* **Brief**:
Your answer must be only the lines below from the one containing "## 4. What about" through the one containing "Met102Tyr and Thr101Asp", copied exactly, with the pictures left out.

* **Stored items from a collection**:
^^^^^^^^

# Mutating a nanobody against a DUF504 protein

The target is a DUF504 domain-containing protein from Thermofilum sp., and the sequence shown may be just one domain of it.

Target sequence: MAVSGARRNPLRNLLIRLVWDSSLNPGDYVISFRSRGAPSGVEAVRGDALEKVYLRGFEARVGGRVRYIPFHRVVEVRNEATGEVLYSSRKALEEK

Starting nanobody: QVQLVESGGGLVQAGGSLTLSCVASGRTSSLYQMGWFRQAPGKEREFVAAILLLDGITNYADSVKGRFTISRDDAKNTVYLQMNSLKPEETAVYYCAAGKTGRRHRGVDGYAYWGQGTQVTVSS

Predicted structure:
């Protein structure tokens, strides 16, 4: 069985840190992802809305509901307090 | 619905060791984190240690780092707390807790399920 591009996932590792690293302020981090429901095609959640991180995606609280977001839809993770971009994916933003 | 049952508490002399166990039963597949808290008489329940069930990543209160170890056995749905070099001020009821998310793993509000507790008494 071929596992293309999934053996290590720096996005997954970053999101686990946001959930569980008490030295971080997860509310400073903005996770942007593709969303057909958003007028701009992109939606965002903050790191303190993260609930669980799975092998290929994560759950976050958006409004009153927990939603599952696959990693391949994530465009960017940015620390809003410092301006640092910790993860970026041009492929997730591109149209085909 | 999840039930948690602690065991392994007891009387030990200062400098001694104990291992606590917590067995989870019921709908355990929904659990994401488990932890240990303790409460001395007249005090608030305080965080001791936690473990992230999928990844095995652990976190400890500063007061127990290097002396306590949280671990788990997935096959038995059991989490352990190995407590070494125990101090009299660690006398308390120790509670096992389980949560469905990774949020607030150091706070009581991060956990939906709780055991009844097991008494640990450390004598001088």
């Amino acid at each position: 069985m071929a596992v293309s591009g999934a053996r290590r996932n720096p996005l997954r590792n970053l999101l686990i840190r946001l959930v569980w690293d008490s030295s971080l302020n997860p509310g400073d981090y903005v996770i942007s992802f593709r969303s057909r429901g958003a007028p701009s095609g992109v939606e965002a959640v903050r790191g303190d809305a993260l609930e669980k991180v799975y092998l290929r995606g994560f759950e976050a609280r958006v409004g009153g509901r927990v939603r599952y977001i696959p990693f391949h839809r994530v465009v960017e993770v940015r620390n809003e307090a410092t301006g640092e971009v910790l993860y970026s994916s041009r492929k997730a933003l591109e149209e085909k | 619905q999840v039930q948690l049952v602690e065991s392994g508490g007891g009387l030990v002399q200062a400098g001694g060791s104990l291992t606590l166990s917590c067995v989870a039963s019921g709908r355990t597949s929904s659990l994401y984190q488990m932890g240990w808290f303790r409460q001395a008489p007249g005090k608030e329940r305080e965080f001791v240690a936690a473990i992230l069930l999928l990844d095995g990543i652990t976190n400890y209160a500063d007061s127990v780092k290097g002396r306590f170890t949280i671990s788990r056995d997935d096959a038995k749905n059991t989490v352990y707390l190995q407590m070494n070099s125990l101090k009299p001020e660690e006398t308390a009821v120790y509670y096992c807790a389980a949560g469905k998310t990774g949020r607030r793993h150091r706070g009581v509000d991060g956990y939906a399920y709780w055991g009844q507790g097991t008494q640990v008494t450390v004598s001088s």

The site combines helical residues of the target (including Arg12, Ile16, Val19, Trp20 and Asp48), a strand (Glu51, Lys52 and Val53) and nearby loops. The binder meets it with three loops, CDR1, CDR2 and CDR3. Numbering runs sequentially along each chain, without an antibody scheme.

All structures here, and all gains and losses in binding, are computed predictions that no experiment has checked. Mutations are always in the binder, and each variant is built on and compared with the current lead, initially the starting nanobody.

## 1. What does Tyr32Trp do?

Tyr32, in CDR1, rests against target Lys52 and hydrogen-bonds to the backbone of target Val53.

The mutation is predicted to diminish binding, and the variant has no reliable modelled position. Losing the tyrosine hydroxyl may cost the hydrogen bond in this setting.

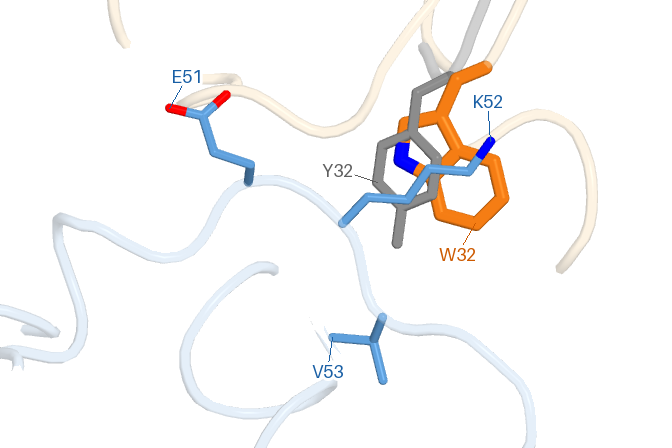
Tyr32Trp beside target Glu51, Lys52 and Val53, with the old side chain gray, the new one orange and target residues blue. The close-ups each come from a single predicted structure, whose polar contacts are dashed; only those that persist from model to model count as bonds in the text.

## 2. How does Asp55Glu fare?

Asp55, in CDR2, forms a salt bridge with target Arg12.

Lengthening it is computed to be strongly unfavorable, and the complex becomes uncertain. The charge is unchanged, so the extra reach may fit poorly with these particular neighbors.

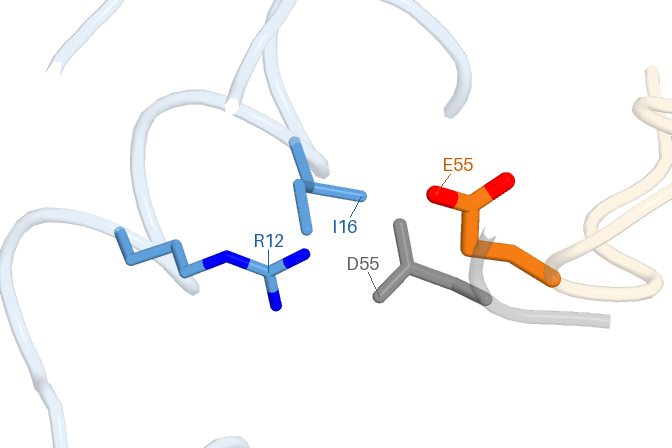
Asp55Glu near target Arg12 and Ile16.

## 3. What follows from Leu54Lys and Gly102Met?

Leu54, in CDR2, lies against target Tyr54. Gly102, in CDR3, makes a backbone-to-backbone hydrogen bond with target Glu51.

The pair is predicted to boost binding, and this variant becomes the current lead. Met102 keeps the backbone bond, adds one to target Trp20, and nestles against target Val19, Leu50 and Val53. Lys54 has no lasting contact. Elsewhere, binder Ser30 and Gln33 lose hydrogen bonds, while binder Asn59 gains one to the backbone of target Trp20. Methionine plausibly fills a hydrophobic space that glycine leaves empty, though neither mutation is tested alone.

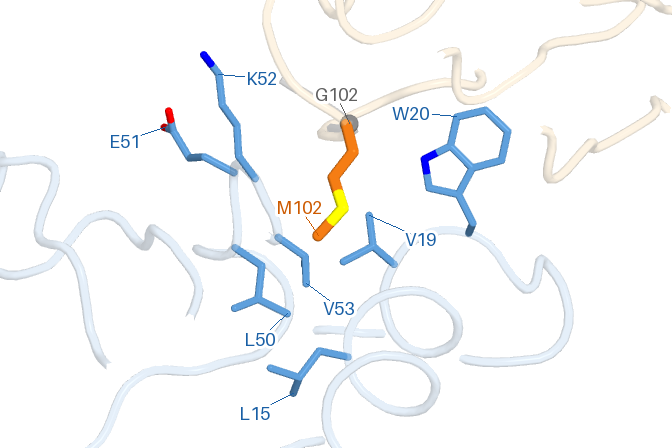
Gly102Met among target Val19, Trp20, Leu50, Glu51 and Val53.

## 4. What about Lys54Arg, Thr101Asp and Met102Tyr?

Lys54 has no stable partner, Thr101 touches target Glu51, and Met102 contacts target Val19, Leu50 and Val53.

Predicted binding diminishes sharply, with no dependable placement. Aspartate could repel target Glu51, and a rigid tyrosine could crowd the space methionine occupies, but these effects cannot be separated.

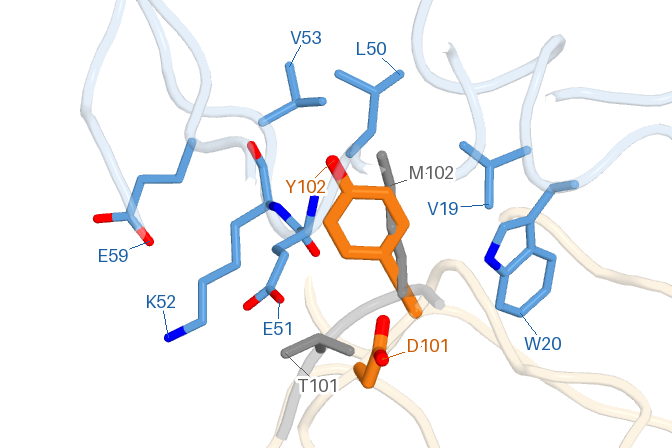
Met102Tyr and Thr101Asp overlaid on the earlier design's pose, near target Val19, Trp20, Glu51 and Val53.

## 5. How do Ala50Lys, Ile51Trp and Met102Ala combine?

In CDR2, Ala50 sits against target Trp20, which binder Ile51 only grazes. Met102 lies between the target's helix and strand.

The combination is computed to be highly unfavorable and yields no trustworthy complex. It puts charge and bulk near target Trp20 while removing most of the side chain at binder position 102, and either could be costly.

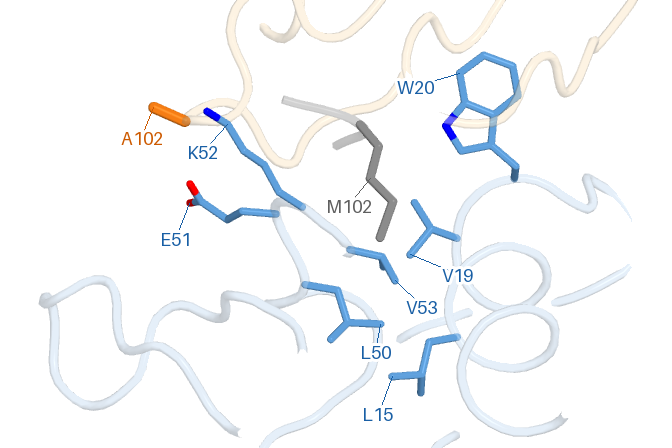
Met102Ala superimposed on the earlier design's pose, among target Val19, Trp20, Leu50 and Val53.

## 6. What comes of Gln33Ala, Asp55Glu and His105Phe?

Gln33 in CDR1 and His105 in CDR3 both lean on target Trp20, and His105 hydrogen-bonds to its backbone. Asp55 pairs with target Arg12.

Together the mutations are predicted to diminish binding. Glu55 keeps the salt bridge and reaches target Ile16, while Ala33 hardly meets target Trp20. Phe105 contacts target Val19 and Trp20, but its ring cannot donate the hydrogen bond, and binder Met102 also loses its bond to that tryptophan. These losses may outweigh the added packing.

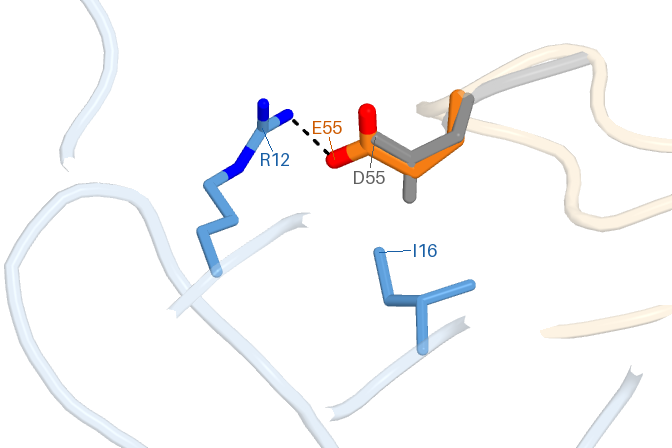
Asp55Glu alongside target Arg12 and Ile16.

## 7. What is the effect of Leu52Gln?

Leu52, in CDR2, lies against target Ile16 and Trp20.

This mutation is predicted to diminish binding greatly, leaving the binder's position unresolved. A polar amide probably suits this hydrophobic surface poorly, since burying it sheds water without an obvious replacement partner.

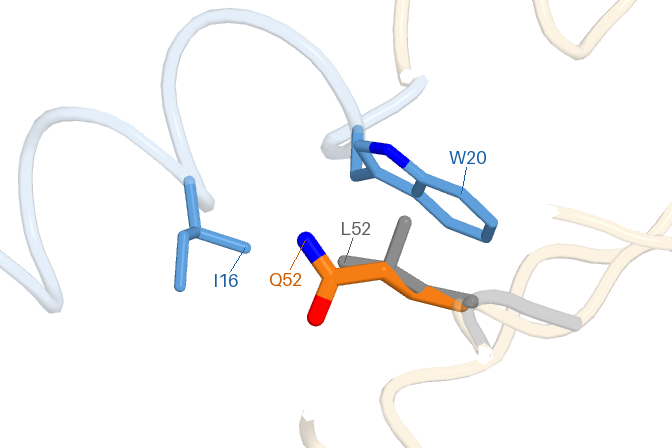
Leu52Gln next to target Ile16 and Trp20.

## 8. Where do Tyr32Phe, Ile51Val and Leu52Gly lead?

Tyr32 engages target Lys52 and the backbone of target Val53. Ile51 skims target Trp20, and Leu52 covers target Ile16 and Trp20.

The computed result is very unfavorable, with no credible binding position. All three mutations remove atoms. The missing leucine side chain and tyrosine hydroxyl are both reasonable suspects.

^^^^^^^^

* **Reply to the exercise**:
## 4. What about Lys54Arg, Thr101Asp and Met102Tyr?

Lys54 has no stable partner, Thr101 touches target Glu51, and Met102 contacts target Val19, Leu50 and Val53.

Predicted binding diminishes sharply, with no dependable placement. Aspartate could repel target Glu51, and a rigid tyrosine could crowd the space methionine occupies, but these effects cannot be separated.

Met102Tyr and Thr101Asp overlaid on the earlier design's pose, near target Val19, Trp20, Glu51 and Val53.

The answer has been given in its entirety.